At the same time, China’s state-aided splurge on infrastructure to rescue its economy from the pandemic has lifted the amount of iron ore it needs to fuel record-breaking steel production. And there, Australia is the dominant producer. Purchases by China rose almost $10 billion last year.

The value forgone in commodity shipments to China doesn’t capture replacement sales to new markets nor shifts in international prices and exchange rates. It’s also dwarfed by Australia’s total exports of $257 billion in the first 11 months last year. Meanwhile, China’s total imports from the world fell 1.1% in 2020 as the pandemic roiled supply chains and depressed demand.

Beijing’s trade reprisals have stopped short of targeting the commodities most crucial to its own economy—iron ore and liquefied natural gas.

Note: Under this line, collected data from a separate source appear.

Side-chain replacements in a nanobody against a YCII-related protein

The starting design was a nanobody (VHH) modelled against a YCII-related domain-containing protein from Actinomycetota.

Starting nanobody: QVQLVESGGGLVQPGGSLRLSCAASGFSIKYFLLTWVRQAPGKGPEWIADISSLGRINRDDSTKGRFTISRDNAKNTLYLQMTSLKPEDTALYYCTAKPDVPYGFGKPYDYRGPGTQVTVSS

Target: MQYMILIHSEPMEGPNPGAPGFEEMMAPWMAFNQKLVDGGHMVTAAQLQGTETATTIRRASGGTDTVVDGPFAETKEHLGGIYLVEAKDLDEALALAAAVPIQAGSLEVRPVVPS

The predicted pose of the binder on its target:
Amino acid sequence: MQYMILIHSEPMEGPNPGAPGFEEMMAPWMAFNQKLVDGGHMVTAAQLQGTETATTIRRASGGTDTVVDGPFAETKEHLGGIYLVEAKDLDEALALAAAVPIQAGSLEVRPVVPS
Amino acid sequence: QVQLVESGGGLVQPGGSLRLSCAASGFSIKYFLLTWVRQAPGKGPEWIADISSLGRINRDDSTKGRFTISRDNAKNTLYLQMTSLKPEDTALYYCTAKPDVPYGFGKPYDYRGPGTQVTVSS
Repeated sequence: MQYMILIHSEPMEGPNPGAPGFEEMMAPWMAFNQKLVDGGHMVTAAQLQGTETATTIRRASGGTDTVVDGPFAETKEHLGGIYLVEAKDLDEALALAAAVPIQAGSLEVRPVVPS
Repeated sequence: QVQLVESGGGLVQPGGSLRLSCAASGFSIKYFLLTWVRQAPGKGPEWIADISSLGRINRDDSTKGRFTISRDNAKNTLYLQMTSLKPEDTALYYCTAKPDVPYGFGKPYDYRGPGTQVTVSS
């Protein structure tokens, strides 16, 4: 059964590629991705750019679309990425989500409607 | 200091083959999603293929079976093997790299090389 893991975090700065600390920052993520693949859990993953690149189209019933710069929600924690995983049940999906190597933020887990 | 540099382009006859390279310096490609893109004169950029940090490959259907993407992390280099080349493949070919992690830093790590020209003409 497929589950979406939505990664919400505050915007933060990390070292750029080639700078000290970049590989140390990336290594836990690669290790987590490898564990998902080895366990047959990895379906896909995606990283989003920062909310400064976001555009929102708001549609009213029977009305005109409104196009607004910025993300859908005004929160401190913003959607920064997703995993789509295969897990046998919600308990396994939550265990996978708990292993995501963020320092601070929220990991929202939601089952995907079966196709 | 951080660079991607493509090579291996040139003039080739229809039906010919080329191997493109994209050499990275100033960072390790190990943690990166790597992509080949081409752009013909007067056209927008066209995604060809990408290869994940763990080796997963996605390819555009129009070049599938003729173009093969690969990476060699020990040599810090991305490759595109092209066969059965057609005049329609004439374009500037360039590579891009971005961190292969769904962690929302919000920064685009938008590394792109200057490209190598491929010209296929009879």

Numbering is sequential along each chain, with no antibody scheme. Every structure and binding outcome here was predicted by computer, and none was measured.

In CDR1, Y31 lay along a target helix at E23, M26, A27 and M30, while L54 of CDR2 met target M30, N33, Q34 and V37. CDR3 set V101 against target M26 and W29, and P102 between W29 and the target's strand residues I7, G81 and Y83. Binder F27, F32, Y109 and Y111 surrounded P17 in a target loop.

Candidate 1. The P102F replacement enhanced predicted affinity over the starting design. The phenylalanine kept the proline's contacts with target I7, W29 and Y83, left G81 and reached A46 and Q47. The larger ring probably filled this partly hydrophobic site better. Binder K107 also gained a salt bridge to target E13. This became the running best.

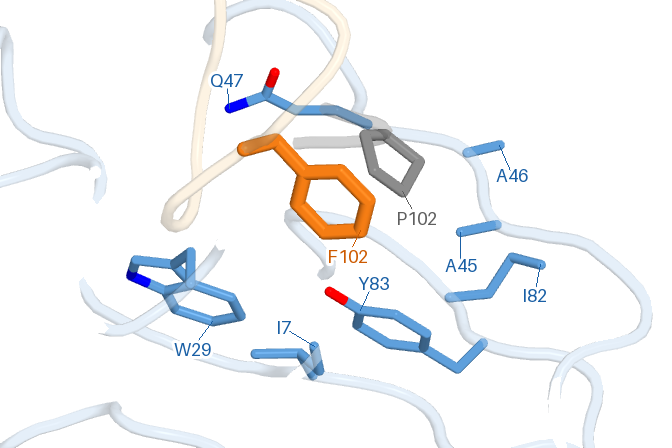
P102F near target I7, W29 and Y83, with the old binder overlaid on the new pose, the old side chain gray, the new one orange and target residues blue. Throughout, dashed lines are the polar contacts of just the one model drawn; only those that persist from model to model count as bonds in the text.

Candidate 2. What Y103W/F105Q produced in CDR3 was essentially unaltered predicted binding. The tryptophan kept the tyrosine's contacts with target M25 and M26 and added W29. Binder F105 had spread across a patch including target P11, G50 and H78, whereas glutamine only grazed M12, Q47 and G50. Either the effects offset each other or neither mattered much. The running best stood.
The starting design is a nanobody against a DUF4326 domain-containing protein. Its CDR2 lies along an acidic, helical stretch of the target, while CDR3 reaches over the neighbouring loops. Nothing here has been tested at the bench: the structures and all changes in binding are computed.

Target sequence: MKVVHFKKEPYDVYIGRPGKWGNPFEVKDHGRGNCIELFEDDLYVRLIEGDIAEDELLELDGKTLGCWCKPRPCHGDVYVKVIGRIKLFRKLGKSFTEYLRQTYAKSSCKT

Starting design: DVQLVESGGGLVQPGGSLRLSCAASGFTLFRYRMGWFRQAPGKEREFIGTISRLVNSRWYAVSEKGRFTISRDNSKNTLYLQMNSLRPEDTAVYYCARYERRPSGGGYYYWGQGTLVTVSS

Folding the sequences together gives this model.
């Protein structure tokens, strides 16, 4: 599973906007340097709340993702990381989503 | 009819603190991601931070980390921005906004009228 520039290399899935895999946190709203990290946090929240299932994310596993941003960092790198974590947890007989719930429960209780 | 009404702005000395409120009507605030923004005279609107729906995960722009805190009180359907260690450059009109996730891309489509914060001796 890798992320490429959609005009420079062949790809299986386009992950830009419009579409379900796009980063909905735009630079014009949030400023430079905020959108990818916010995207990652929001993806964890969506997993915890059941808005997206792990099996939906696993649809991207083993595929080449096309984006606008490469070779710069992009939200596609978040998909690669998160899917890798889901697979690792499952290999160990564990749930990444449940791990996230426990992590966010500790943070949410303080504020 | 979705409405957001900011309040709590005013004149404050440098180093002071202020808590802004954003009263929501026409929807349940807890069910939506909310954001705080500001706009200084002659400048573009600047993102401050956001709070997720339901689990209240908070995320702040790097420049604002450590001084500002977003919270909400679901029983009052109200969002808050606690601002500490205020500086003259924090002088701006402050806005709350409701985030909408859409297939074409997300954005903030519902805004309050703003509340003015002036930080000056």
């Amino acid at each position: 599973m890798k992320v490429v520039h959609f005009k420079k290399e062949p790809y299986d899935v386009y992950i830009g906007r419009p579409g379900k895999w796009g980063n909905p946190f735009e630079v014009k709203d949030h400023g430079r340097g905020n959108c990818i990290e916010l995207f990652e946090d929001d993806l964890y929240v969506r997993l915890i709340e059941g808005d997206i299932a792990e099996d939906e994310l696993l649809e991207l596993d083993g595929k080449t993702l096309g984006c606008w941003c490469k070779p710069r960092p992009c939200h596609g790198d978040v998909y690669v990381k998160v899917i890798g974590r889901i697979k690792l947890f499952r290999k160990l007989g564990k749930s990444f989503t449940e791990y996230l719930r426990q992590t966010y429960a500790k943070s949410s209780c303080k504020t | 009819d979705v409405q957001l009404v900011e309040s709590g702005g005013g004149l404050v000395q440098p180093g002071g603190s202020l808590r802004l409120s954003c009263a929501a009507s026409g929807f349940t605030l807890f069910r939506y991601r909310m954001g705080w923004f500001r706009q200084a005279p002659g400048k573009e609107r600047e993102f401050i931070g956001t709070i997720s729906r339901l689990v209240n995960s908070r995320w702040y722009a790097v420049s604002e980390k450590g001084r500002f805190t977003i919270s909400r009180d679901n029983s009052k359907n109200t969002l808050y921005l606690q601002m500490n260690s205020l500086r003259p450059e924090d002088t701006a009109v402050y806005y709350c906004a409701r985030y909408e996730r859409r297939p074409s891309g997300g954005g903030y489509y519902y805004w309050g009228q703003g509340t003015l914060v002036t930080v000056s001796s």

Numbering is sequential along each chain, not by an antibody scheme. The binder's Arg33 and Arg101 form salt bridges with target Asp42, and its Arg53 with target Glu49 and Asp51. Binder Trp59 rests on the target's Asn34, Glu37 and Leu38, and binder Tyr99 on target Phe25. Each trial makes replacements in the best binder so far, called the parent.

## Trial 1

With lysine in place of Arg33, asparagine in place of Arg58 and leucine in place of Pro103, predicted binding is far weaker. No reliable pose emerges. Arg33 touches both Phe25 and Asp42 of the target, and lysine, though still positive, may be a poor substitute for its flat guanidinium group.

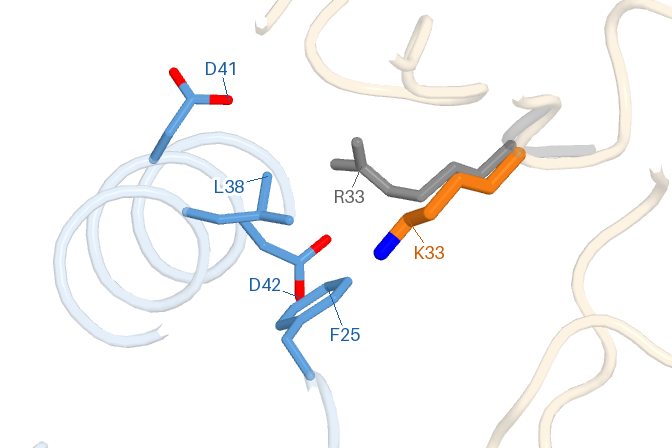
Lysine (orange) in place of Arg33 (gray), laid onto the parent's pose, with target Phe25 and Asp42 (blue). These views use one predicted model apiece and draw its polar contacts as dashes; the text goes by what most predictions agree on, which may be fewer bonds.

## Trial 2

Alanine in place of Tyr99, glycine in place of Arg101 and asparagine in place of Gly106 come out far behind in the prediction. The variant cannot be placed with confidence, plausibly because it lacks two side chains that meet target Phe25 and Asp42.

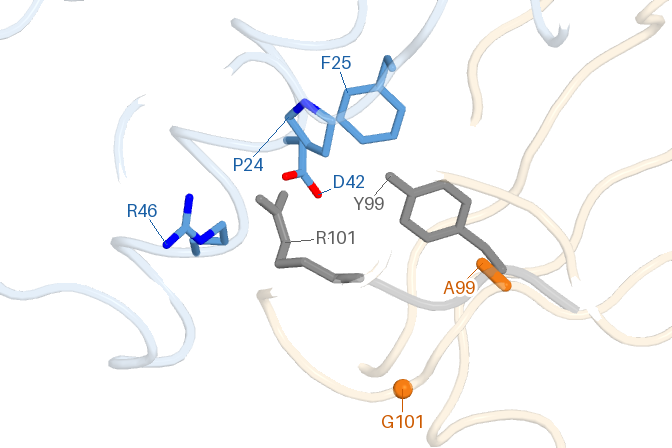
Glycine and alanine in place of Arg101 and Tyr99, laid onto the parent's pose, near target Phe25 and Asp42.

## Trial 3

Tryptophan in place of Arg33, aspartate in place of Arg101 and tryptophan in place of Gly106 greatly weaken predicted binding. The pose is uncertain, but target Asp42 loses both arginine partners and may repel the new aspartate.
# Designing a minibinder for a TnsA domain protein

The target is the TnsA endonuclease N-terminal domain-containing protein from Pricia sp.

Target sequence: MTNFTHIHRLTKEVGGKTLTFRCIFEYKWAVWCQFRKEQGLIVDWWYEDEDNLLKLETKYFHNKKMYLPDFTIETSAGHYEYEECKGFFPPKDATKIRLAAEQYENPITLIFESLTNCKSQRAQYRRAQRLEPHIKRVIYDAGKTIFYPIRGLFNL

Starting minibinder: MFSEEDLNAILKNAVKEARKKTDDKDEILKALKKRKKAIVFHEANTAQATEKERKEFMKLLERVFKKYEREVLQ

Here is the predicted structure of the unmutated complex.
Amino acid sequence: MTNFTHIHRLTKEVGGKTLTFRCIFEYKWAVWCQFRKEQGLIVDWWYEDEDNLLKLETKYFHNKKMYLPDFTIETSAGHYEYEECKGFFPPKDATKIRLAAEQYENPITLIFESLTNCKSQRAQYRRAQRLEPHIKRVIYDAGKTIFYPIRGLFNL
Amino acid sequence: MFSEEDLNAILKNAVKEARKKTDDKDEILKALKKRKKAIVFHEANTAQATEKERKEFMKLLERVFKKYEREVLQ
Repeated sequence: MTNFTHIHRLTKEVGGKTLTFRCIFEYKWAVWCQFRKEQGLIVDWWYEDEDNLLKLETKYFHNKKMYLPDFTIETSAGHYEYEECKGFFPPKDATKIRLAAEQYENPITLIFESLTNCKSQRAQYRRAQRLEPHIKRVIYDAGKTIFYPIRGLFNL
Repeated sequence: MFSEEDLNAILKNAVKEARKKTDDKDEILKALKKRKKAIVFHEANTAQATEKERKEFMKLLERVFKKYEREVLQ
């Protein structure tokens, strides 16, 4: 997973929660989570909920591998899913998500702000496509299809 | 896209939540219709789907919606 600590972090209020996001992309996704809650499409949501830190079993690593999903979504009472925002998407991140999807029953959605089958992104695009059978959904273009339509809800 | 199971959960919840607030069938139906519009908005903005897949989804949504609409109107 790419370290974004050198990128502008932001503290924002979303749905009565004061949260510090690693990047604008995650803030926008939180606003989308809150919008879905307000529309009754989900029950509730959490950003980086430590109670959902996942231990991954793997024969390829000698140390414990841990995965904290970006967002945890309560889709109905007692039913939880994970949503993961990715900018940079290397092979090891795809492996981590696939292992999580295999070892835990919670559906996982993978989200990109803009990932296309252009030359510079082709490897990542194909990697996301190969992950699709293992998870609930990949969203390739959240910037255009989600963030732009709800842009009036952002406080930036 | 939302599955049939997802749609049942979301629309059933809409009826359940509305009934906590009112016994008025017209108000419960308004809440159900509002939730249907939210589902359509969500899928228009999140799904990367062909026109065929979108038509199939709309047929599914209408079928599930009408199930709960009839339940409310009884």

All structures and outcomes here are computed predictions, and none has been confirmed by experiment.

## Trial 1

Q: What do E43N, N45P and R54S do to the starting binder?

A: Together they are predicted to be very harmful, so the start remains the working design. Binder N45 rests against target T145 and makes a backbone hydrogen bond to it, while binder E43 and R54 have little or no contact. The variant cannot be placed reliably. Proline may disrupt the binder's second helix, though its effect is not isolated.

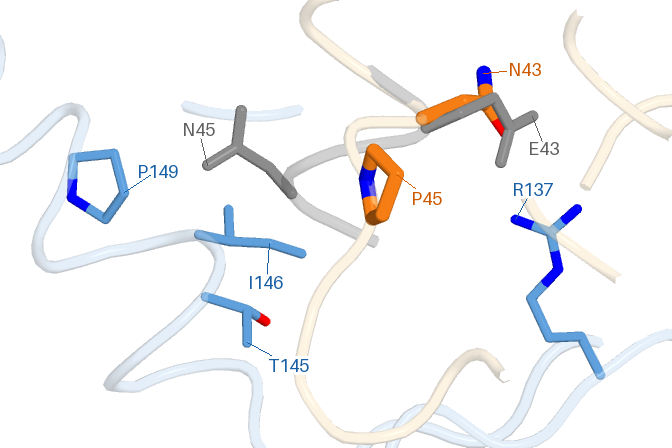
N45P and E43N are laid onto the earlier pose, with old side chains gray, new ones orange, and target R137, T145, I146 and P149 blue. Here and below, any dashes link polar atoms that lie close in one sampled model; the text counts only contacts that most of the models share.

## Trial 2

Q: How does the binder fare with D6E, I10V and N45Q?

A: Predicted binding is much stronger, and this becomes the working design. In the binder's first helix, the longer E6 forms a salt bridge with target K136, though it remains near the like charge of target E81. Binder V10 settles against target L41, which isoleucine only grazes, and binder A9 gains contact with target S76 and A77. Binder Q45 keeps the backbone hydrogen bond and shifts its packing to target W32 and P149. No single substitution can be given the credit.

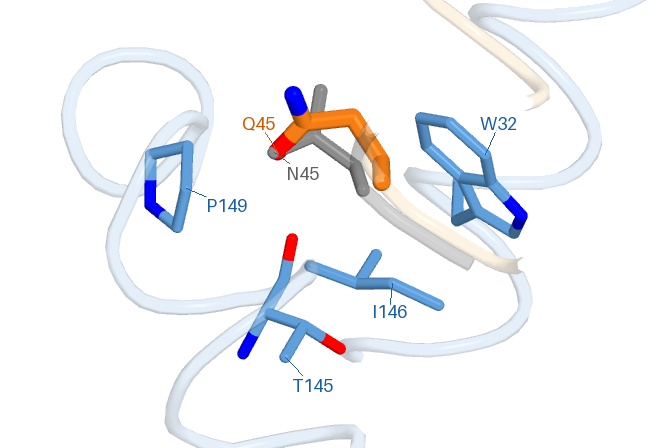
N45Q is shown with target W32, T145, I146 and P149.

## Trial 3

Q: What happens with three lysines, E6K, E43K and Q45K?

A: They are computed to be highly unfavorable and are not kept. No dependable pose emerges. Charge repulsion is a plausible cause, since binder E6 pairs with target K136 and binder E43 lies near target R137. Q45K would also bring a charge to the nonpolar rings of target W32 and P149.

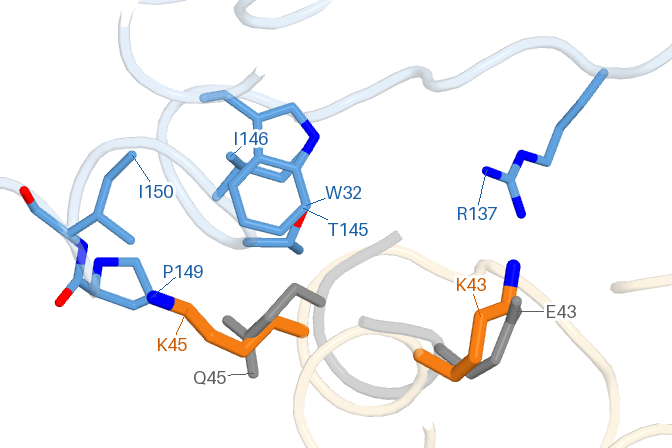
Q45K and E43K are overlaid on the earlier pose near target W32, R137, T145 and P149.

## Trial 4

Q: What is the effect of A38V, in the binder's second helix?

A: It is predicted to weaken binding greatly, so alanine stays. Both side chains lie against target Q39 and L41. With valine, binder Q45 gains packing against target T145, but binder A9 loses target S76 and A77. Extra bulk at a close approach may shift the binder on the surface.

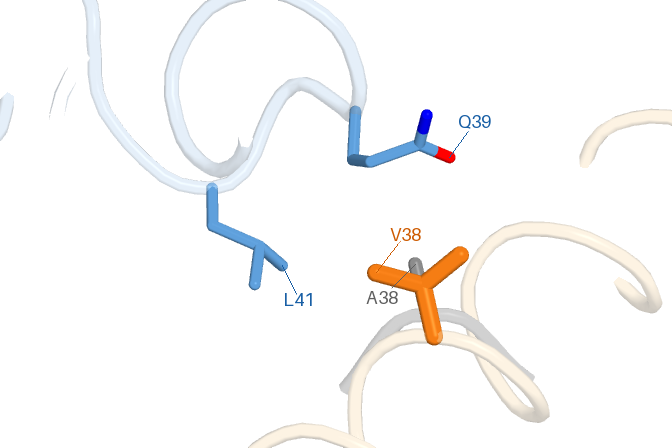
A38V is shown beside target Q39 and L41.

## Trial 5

They’re also Australia’s biggest earners. Australia is the developed economy most dependent on trade with China, and the two completed a free-trade agreement in 2015. Relations have deteriorated since 2018, when Canberra barred Huawei Technologies Co. from its 5G network, and went into freefall in 2020 after the government called for an independent probe into the origins of the pandemic.

China has made noises about breaking its reliance on foreign iron ore, but Australian miners are incredibly cost-effective and the government has few alternatives to avoid ratcheting up costs for its steel industry, the world’s largest. Gas is viewed as a crucial bridging fuel to Beijing’s goal of carbon neutrality while it weans itself off coal. China doesn’t produce enough domestically, and again, Australia is among the world’s top suppliers.